Llegada en febrero como recambio de garantías para Shay Murphy, Gabby Williams fue el estilete ofensivo más necesario en el ecuador de una final que hizo saltar muchas quinielas previas. Domínguez tiró de casta y su puntería para convertir triples que las acercasen en el electrónico, aunque Girona tenía ganas de celebrar una fiesta y no estaba la ciudad por la labor de que se la aguasen. 


Los pequeños detalles se antojan decisivos cuando acercamos la lupa. Los dos tiros libres de Robinson habrían podido cambiar la senda en el fortín de Würzburg, pero tras ocho derrotas en finales el destino debía una alegría muy grande a las pupilas de Surís. Usando la expresión de un mito de la Penya: "La que tanto se hizo esperar fue sublime". 



La Federación Española de Baloncesto lo definió mejor que nadie al acabar la velada: la carta oculta del campeón. Con gesto de armar poco ruido, Julia Reisingerova fue forjando un MVP que ha sido indiscutible. Una pívot checa de apenas 21 años que se ha codeado con verdaderas leonas curtidas sin que en ningún momento se notase esa presunta bisoñez. 
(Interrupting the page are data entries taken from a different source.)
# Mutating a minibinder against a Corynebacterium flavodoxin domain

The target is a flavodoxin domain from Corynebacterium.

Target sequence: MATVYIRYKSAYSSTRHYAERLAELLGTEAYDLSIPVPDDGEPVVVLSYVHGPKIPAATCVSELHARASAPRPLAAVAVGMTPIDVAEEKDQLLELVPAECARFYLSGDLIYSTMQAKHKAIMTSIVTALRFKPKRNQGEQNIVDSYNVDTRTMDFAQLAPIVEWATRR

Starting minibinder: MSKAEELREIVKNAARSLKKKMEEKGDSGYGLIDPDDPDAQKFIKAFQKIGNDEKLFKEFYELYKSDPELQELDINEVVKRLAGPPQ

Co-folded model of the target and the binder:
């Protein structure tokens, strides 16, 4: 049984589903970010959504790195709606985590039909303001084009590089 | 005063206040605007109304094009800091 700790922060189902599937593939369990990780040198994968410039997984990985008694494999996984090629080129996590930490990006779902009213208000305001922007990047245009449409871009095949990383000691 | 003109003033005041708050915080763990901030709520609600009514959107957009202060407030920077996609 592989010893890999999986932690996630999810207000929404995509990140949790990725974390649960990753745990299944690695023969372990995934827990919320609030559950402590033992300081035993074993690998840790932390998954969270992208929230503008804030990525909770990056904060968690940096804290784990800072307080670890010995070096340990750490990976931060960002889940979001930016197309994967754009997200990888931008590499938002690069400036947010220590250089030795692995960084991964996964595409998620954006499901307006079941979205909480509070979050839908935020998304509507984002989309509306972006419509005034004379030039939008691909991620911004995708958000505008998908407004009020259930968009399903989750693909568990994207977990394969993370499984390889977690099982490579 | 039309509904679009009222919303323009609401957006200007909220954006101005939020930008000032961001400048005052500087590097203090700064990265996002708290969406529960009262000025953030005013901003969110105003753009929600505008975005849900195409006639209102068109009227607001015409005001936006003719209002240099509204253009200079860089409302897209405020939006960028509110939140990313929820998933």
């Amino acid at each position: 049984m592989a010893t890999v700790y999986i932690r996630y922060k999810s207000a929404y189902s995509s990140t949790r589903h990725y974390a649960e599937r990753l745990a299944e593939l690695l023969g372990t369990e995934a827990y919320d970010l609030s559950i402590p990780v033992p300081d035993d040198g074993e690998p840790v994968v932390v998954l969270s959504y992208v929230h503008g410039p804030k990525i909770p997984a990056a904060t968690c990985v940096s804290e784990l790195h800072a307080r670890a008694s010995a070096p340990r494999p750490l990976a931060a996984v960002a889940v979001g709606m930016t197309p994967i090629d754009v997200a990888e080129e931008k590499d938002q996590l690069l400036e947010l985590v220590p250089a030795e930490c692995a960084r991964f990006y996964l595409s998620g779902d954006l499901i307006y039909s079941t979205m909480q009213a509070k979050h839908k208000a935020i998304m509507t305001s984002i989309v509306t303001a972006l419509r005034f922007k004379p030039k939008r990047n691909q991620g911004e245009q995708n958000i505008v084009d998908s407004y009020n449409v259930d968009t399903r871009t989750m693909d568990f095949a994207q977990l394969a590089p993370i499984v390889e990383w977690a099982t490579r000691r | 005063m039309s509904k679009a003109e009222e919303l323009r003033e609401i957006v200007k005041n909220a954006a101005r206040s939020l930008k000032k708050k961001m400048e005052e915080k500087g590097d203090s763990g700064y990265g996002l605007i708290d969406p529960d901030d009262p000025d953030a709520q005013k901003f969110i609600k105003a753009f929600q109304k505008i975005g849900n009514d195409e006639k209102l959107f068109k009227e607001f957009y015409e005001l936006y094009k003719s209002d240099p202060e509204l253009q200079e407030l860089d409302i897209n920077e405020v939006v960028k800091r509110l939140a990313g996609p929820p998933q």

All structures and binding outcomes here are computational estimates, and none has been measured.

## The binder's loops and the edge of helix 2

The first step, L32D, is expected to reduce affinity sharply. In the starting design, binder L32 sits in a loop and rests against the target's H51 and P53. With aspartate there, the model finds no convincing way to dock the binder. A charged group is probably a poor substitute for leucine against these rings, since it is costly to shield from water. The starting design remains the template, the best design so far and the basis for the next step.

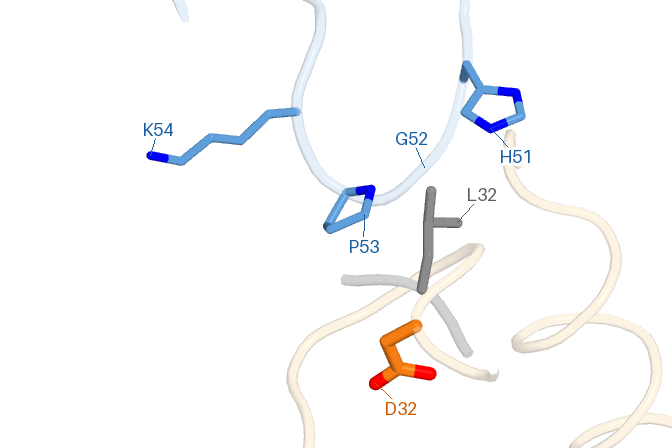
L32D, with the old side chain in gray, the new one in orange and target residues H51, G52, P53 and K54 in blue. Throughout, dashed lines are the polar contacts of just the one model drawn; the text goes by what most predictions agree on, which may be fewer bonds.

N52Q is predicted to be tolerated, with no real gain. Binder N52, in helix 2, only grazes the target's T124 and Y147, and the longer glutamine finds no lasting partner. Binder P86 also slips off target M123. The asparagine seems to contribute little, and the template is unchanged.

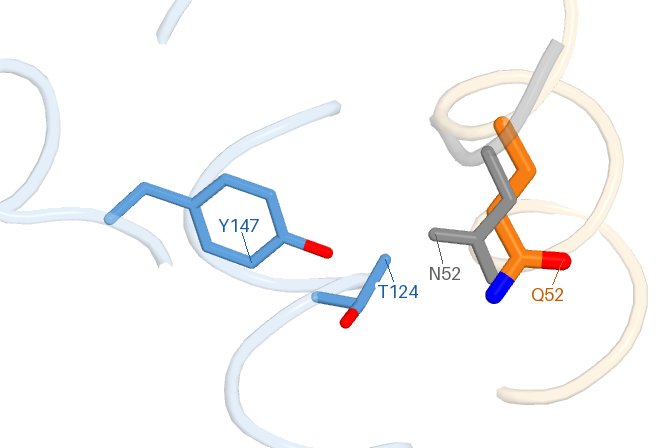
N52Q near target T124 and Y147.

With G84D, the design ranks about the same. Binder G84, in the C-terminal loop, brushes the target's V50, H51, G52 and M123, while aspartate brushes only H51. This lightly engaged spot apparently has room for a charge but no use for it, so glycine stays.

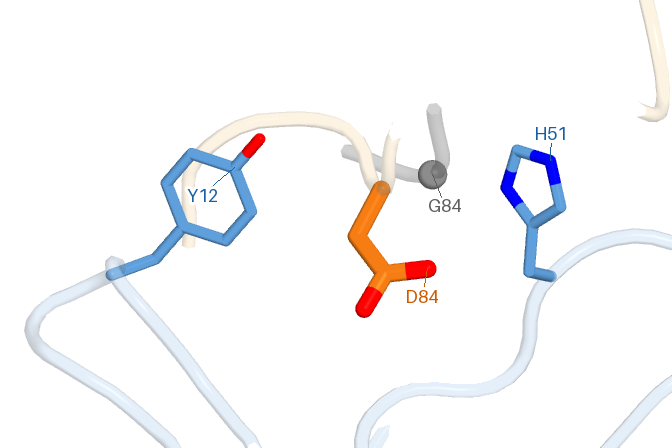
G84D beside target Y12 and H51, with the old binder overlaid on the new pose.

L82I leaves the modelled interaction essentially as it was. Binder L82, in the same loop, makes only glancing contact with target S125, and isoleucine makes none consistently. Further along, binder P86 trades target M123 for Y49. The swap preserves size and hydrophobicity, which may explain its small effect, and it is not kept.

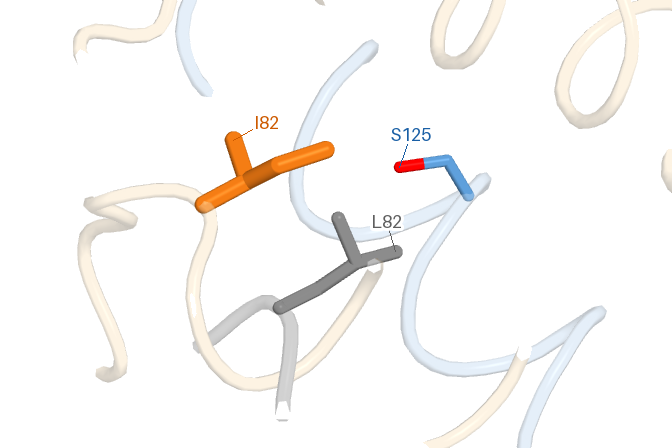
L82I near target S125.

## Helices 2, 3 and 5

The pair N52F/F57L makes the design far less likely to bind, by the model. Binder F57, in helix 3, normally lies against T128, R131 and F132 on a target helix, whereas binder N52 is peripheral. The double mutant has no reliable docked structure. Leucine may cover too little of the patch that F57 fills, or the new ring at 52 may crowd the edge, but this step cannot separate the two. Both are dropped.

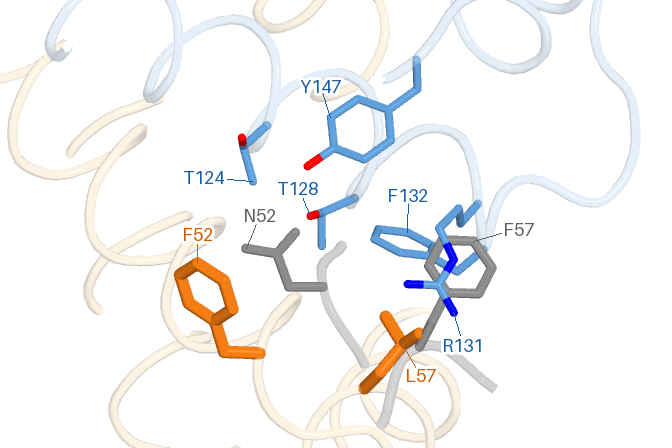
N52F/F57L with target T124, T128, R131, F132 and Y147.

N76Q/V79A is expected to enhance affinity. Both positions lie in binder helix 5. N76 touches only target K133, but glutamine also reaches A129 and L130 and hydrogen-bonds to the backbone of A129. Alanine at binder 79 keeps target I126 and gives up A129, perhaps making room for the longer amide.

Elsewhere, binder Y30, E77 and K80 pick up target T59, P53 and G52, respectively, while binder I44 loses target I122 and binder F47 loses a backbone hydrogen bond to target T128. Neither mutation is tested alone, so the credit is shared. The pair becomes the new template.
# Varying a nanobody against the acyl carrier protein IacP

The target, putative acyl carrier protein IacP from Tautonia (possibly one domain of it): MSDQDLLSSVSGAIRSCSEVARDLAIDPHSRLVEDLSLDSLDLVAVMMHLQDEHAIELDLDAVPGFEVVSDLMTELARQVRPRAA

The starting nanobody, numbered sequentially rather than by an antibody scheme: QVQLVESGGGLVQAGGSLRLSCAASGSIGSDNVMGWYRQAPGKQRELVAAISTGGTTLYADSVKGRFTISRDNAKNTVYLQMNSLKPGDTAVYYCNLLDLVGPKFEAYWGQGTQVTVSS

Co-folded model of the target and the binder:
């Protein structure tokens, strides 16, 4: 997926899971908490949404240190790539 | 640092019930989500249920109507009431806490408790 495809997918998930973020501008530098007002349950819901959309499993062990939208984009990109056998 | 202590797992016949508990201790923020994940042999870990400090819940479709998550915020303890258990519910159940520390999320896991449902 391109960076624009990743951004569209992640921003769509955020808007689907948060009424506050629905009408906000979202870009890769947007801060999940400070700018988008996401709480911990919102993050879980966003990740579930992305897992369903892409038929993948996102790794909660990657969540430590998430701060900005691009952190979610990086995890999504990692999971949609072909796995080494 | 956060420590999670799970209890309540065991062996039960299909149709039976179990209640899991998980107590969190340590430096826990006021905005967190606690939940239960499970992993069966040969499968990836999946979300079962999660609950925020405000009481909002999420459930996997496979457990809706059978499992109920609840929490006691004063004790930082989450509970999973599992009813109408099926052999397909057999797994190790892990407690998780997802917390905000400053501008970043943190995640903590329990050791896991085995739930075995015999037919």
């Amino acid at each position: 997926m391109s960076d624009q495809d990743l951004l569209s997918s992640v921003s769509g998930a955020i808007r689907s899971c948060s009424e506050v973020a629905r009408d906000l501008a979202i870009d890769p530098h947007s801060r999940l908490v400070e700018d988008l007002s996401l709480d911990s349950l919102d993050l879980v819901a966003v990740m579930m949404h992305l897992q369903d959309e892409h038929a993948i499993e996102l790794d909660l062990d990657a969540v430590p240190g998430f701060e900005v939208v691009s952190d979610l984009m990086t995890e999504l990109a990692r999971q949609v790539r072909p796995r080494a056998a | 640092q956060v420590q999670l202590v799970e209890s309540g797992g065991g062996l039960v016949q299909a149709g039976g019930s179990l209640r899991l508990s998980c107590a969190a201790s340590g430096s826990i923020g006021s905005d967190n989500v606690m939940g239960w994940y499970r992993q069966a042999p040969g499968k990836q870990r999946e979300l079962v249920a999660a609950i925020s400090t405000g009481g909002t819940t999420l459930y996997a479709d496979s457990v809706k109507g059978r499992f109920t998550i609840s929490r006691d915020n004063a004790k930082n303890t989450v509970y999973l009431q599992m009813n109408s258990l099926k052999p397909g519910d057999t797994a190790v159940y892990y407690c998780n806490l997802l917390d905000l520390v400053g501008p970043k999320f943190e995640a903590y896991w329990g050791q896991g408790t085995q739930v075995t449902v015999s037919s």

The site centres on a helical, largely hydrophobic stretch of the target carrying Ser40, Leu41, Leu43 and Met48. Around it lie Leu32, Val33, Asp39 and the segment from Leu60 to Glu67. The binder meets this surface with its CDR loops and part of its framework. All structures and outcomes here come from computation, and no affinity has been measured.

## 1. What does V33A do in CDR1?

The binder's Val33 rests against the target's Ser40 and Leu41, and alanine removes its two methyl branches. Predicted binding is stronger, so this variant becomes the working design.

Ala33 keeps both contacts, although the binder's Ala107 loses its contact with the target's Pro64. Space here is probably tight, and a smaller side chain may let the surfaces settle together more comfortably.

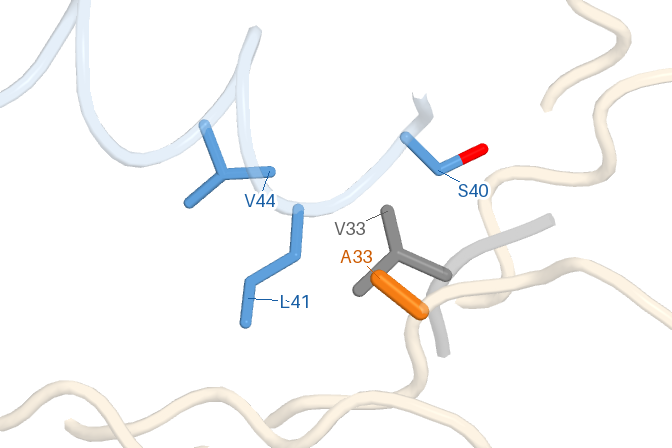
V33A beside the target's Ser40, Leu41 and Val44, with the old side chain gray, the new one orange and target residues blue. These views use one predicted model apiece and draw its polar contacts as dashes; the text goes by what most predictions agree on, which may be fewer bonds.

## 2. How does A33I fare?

Y ahí debemos, nuevamente, quitarnos el sombrero ante los despachos del club catalán. La desafortunada lesión de Nadia Colhado llevó a las personas responsable a buscar la mejor opción buena, bonita y barata. Su 6 de 9 en tiros de campo en el día D y la hora H hacen sospechar que no ha sido precisamente un mal fichaje.